DATA:
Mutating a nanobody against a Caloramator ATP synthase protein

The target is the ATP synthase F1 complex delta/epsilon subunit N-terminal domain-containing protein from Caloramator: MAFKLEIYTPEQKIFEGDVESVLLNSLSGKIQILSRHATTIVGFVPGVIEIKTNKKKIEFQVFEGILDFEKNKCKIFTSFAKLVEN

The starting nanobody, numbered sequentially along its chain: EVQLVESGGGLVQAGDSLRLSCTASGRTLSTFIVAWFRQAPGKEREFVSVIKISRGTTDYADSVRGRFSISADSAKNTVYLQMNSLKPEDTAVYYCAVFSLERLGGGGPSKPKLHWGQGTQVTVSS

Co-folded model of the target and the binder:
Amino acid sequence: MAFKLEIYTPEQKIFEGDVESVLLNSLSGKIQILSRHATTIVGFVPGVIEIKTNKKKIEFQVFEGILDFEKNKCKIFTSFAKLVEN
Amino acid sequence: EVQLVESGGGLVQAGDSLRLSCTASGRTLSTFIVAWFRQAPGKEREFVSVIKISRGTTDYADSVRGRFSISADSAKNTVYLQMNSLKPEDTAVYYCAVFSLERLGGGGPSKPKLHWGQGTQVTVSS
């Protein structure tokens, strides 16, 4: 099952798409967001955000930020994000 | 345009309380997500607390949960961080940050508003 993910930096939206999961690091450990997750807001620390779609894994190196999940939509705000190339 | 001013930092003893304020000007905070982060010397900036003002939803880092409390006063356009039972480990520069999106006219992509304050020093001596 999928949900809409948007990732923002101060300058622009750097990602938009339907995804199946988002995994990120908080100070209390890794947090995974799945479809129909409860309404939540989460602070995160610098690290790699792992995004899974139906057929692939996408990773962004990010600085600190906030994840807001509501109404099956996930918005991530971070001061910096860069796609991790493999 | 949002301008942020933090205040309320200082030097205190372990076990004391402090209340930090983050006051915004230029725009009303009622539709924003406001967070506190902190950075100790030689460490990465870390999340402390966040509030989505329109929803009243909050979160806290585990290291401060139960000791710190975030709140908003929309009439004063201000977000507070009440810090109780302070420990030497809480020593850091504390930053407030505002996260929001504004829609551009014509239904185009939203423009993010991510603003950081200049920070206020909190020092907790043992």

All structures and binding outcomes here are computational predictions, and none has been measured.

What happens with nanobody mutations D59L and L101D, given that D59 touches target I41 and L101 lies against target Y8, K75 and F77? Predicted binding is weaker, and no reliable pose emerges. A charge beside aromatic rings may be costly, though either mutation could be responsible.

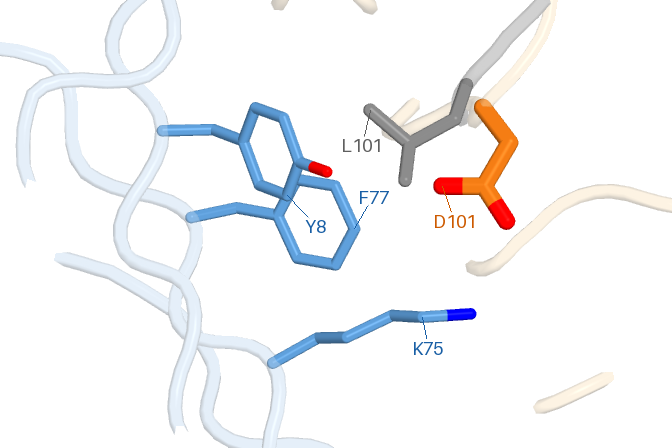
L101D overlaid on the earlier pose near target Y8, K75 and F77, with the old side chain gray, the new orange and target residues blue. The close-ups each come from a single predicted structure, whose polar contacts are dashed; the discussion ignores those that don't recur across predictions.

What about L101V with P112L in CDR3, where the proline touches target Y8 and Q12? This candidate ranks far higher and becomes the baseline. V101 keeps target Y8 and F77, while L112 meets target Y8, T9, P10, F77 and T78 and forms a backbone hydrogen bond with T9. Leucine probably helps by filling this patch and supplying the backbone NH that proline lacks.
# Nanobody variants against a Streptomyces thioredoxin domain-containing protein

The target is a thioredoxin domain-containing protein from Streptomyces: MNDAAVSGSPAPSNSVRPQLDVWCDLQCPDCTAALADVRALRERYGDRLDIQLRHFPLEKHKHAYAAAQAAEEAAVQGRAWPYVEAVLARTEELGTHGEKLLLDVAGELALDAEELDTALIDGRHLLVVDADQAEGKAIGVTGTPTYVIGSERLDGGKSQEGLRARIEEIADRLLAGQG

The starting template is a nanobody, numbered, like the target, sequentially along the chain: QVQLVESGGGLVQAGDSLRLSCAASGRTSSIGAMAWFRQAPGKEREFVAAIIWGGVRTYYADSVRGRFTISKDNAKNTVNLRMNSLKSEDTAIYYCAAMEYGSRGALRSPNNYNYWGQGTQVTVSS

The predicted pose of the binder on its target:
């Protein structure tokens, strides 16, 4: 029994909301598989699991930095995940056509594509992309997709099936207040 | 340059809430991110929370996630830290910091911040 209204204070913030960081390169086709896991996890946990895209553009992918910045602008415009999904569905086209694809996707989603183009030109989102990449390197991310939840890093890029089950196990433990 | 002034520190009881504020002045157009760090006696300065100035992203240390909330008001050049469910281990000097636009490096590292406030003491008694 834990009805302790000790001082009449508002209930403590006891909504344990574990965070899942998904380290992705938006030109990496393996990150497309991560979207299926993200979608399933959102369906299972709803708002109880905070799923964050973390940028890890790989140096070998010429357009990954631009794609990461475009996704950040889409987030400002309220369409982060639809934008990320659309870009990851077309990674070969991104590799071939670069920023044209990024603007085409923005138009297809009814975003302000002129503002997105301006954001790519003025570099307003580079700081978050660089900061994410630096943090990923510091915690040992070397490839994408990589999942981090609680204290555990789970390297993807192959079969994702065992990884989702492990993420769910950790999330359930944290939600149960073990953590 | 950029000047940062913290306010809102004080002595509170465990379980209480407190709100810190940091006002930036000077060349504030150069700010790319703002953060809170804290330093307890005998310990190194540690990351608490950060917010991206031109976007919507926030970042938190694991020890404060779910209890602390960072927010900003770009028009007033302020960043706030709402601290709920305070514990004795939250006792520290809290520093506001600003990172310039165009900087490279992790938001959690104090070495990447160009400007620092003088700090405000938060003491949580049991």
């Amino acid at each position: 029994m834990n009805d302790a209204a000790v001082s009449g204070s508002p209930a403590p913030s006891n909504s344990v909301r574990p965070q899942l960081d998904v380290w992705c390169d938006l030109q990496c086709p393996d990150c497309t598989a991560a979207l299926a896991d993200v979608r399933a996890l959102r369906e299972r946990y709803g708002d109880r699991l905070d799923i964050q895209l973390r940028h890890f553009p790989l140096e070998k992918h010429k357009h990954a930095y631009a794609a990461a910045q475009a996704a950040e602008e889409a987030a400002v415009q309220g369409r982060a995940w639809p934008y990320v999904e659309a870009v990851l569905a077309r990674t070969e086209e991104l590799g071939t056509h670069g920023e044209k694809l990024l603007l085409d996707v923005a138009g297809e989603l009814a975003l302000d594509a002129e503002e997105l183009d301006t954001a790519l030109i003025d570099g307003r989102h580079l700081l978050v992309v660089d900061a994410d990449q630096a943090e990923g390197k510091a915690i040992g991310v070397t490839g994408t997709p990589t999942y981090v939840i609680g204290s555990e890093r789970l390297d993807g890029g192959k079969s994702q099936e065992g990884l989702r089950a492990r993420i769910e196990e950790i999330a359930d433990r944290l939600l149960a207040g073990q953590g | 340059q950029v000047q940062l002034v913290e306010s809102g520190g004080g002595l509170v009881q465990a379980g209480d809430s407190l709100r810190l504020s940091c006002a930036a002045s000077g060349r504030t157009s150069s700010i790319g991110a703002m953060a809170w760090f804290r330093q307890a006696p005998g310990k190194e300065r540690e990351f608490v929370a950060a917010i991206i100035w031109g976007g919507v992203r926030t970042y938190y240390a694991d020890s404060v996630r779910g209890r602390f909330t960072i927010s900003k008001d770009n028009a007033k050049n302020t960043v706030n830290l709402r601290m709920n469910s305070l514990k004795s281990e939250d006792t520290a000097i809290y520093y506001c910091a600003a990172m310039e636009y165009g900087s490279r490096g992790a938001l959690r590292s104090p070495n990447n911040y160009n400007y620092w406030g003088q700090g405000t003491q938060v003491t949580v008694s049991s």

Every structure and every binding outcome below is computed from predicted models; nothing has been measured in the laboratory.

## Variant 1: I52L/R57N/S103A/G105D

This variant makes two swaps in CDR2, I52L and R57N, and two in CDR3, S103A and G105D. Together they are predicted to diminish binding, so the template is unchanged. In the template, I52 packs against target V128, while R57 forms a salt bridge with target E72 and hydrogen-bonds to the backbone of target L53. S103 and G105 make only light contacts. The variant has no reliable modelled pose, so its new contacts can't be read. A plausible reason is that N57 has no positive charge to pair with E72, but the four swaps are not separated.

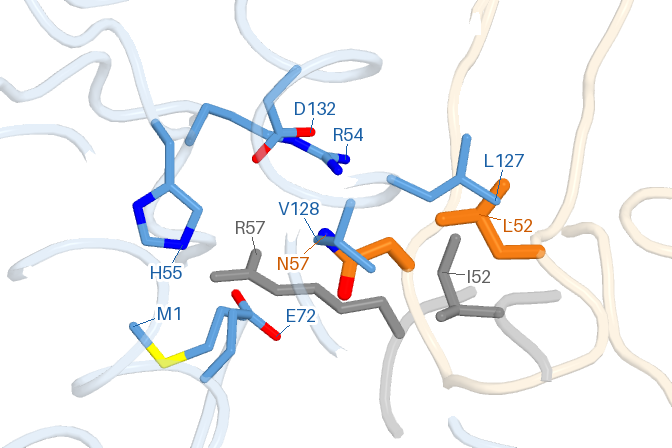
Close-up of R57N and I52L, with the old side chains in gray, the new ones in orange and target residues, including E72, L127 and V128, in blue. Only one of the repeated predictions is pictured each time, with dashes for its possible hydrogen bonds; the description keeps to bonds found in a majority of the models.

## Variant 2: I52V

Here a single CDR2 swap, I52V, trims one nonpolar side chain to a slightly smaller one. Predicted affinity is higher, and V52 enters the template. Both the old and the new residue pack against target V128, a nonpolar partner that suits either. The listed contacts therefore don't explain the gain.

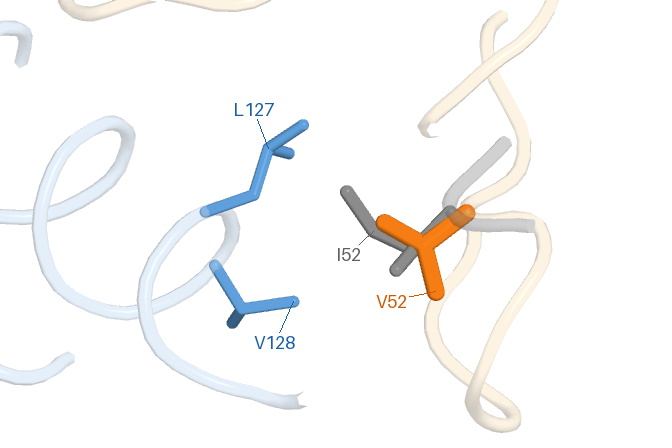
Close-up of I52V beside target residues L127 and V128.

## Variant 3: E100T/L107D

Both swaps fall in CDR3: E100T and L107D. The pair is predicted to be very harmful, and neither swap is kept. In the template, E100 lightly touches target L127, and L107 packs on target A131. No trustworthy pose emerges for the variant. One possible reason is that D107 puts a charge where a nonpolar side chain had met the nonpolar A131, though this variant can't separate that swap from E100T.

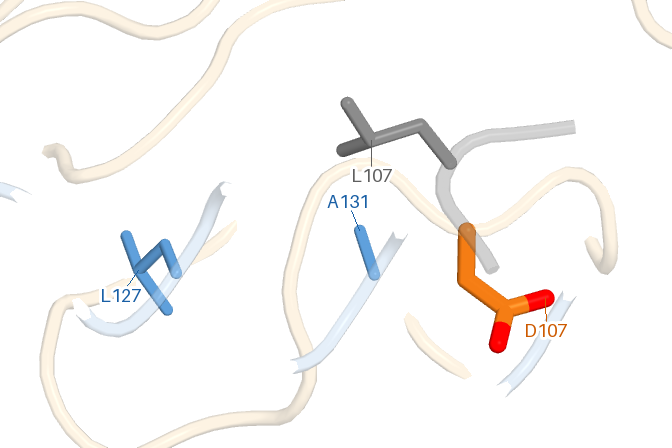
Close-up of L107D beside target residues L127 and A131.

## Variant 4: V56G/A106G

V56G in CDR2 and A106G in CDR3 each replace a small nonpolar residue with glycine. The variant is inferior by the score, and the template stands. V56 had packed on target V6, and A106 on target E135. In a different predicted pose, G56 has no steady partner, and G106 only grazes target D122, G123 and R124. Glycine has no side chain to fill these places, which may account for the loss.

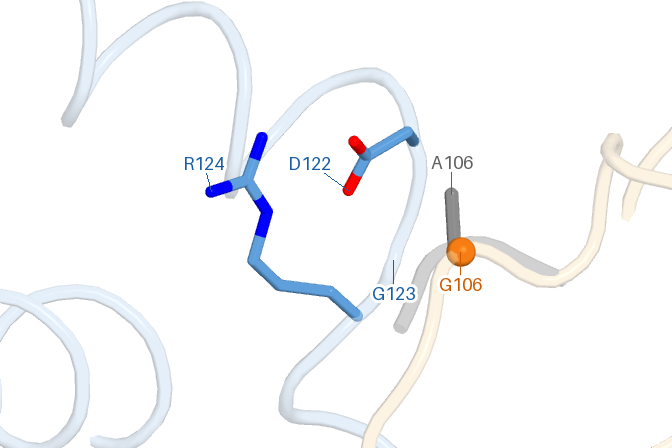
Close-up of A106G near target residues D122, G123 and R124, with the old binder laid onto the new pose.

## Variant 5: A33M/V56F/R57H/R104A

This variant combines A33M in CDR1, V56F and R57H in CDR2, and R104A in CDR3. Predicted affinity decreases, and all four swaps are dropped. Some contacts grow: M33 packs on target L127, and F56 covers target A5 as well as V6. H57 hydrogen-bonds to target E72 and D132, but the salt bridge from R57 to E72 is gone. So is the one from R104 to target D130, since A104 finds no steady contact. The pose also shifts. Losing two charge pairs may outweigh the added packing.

ACTIVITY:
In the data above, which lines lie between the line with "Close-up of L107D" and the line with "## Variant 4: V56G/A106G", inclusive? Print those lines exactly and nothing else.

WRITTEN RESPONSE:
Close-up of L107D beside target residues L127 and A131.

## Variant 4: V56G/A106G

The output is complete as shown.